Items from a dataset
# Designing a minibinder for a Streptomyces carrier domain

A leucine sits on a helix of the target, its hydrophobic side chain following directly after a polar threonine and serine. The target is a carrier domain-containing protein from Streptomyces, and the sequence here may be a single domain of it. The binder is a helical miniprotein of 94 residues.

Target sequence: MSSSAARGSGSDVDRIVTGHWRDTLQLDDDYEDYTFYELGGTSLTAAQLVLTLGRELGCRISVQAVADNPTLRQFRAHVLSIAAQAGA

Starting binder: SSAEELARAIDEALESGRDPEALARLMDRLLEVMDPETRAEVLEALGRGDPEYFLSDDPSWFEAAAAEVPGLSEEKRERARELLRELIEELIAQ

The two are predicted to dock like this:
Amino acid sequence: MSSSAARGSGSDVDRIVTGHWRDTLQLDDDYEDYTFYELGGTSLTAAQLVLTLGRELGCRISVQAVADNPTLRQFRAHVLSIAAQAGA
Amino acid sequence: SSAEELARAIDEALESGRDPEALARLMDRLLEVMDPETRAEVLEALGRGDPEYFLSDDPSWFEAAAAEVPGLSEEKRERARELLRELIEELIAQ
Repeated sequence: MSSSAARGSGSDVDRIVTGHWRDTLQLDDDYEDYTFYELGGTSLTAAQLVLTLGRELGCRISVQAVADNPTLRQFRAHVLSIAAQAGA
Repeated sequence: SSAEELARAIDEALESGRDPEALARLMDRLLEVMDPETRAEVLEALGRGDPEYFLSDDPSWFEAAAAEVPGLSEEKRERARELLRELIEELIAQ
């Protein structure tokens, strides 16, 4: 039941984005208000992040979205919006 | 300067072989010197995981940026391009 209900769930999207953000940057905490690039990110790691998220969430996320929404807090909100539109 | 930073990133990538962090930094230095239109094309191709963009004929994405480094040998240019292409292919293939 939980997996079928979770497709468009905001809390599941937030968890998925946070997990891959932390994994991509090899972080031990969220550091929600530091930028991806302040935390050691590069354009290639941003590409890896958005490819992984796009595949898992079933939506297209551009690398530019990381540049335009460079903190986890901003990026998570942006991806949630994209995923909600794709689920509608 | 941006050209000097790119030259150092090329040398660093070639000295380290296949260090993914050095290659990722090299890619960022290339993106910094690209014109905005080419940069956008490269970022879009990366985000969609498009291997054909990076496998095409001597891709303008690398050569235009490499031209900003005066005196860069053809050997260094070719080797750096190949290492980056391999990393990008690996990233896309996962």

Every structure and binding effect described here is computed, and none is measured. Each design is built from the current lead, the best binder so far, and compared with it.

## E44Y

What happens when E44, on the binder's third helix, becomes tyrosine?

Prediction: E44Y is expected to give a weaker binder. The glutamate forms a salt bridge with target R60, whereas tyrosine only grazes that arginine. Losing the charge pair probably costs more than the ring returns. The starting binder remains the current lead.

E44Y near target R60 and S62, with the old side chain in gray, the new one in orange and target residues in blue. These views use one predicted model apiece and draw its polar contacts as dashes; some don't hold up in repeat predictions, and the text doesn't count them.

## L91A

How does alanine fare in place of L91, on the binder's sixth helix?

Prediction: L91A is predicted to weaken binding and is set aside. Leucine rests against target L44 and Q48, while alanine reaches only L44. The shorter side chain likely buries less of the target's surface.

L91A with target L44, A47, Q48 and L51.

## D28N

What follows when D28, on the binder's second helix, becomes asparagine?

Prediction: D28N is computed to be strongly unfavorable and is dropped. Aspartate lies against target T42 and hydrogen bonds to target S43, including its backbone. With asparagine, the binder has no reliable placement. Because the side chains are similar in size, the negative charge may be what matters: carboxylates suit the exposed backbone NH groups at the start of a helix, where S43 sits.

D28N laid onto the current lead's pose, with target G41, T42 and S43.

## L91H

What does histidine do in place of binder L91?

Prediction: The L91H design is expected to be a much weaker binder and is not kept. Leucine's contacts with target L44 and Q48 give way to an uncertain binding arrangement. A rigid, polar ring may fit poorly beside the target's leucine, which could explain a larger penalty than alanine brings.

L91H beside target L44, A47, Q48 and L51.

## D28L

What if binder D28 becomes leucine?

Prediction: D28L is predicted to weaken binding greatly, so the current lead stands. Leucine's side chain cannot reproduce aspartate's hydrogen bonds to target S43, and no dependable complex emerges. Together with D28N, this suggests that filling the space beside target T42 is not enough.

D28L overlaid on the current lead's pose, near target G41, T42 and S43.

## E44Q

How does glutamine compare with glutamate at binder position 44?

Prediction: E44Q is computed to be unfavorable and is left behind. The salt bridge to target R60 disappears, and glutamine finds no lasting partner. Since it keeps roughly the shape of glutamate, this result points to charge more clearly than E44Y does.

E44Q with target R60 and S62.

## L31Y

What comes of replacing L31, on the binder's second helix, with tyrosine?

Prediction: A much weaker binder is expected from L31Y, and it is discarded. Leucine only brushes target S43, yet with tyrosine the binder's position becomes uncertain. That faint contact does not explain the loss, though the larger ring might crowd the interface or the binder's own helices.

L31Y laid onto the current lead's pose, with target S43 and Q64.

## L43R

» **WHAT IS EXPECTED**:
Transcribe each entry word for word.

» **ANSWER AREA**:
# Designing a minibinder for a Streptomyces carrier domain

A leucine sits on a helix of the target, its hydrophobic side chain following directly after a polar threonine and serine. The target is a carrier domain-containing protein from Streptomyces, and the sequence here may be a single domain of it. The binder is a helical miniprotein of 94 residues.

Target sequence: MSSSAARGSGSDVDRIVTGHWRDTLQLDDDYEDYTFYELGGTSLTAAQLVLTLGRELGCRISVQAVADNPTLRQFRAHVLSIAAQAGA

Starting binder: SSAEELARAIDEALESGRDPEALARLMDRLLEVMDPETRAEVLEALGRGDPEYFLSDDPSWFEAAAAEVPGLSEEKRERARELLRELIEELIAQ

The two are predicted to dock like this:
Amino acid sequence: MSSSAARGSGSDVDRIVTGHWRDTLQLDDDYEDYTFYELGGTSLTAAQLVLTLGRELGCRISVQAVADNPTLRQFRAHVLSIAAQAGA
Amino acid sequence: SSAEELARAIDEALESGRDPEALARLMDRLLEVMDPETRAEVLEALGRGDPEYFLSDDPSWFEAAAAEVPGLSEEKRERARELLRELIEELIAQ
Repeated sequence: MSSSAARGSGSDVDRIVTGHWRDTLQLDDDYEDYTFYELGGTSLTAAQLVLTLGRELGCRISVQAVADNPTLRQFRAHVLSIAAQAGA
Repeated sequence: SSAEELARAIDEALESGRDPEALARLMDRLLEVMDPETRAEVLEALGRGDPEYFLSDDPSWFEAAAAEVPGLSEEKRERARELLRELIEELIAQ
């Protein structure tokens, strides 16, 4: 039941984005208000992040979205919006 | 300067072989010197995981940026391009 209900769930999207953000940057905490690039990110790691998220969430996320929404807090909100539109 | 930073990133990538962090930094230095239109094309191709963009004929994405480094040998240019292409292919293939 939980997996079928979770497709468009905001809390599941937030968890998925946070997990891959932390994994991509090899972080031990969220550091929600530091930028991806302040935390050691590069354009290639941003590409890896958005490819992984796009595949898992079933939506297209551009690398530019990381540049335009460079903190986890901003990026998570942006991806949630994209995923909600794709689920509608 | 941006050209000097790119030259150092090329040398660093070639000295380290296949260090993914050095290659990722090299890619960022290339993106910094690209014109905005080419940069956008490269970022879009990366985000969609498009291997054909990076496998095409001597891709303008690398050569235009490499031209900003005066005196860069053809050997260094070719080797750096190949290492980056391999990393990008690996990233896309996962």

Every structure and binding effect described here is computed, and none is measured. Each design is built from the current lead, the best binder so far, and compared with it.

## E44Y

What happens when E44, on the binder's third helix, becomes tyrosine?

Prediction: E44Y is expected to give a weaker binder. The glutamate forms a salt bridge with target R60, whereas tyrosine only grazes that arginine. Losing the charge pair probably costs more than the ring returns. The starting binder remains the current lead.

E44Y near target R60 and S62, with the old side chain in gray, the new one in orange and target residues in blue. These views use one predicted model apiece and draw its polar contacts as dashes; some don't hold up in repeat predictions, and the text doesn't count them.

## L91A

How does alanine fare in place of L91, on the binder's sixth helix?

Prediction: L91A is predicted to weaken binding and is set aside. Leucine rests against target L44 and Q48, while alanine reaches only L44. The shorter side chain likely buries less of the target's surface.

L91A with target L44, A47, Q48 and L51.

## D28N

What follows when D28, on the binder's second helix, becomes asparagine?

Prediction: D28N is computed to be strongly unfavorable and is dropped. Aspartate lies against target T42 and hydrogen bonds to target S43, including its backbone. With asparagine, the binder has no reliable placement. Because the side chains are similar in size, the negative charge may be what matters: carboxylates suit the exposed backbone NH groups at the start of a helix, where S43 sits.

D28N laid onto the current lead's pose, with target G41, T42 and S43.

## L91H

What does histidine do in place of binder L91?

Prediction: The L91H design is expected to be a much weaker binder and is not kept. Leucine's contacts with target L44 and Q48 give way to an uncertain binding arrangement. A rigid, polar ring may fit poorly beside the target's leucine, which could explain a larger penalty than alanine brings.

L91H beside target L44, A47, Q48 and L51.

## D28L

What if binder D28 becomes leucine?

Prediction: D28L is predicted to weaken binding greatly, so the current lead stands. Leucine's side chain cannot reproduce aspartate's hydrogen bonds to target S43, and no dependable complex emerges. Together with D28N, this suggests that filling the space beside target T42 is not enough.

D28L overlaid on the current lead's pose, near target G41, T42 and S43.

## E44Q

How does glutamine compare with glutamate at binder position 44?

Prediction: E44Q is computed to be unfavorable and is left behind. The salt bridge to target R60 disappears, and glutamine finds no lasting partner. Since it keeps roughly the shape of glutamate, this result points to charge more clearly than E44Y does.

E44Q with target R60 and S62.

## L31Y

What comes of replacing L31, on the binder's second helix, with tyrosine?

Prediction: A much weaker binder is expected from L31Y, and it is discarded. Leucine only brushes target S43, yet with tyrosine the binder's position becomes uncertain. That faint contact does not explain the loss, though the larger ring might crowd the interface or the binder's own helices.

L31Y laid onto the current lead's pose, with target S43 and Q64.

## L43R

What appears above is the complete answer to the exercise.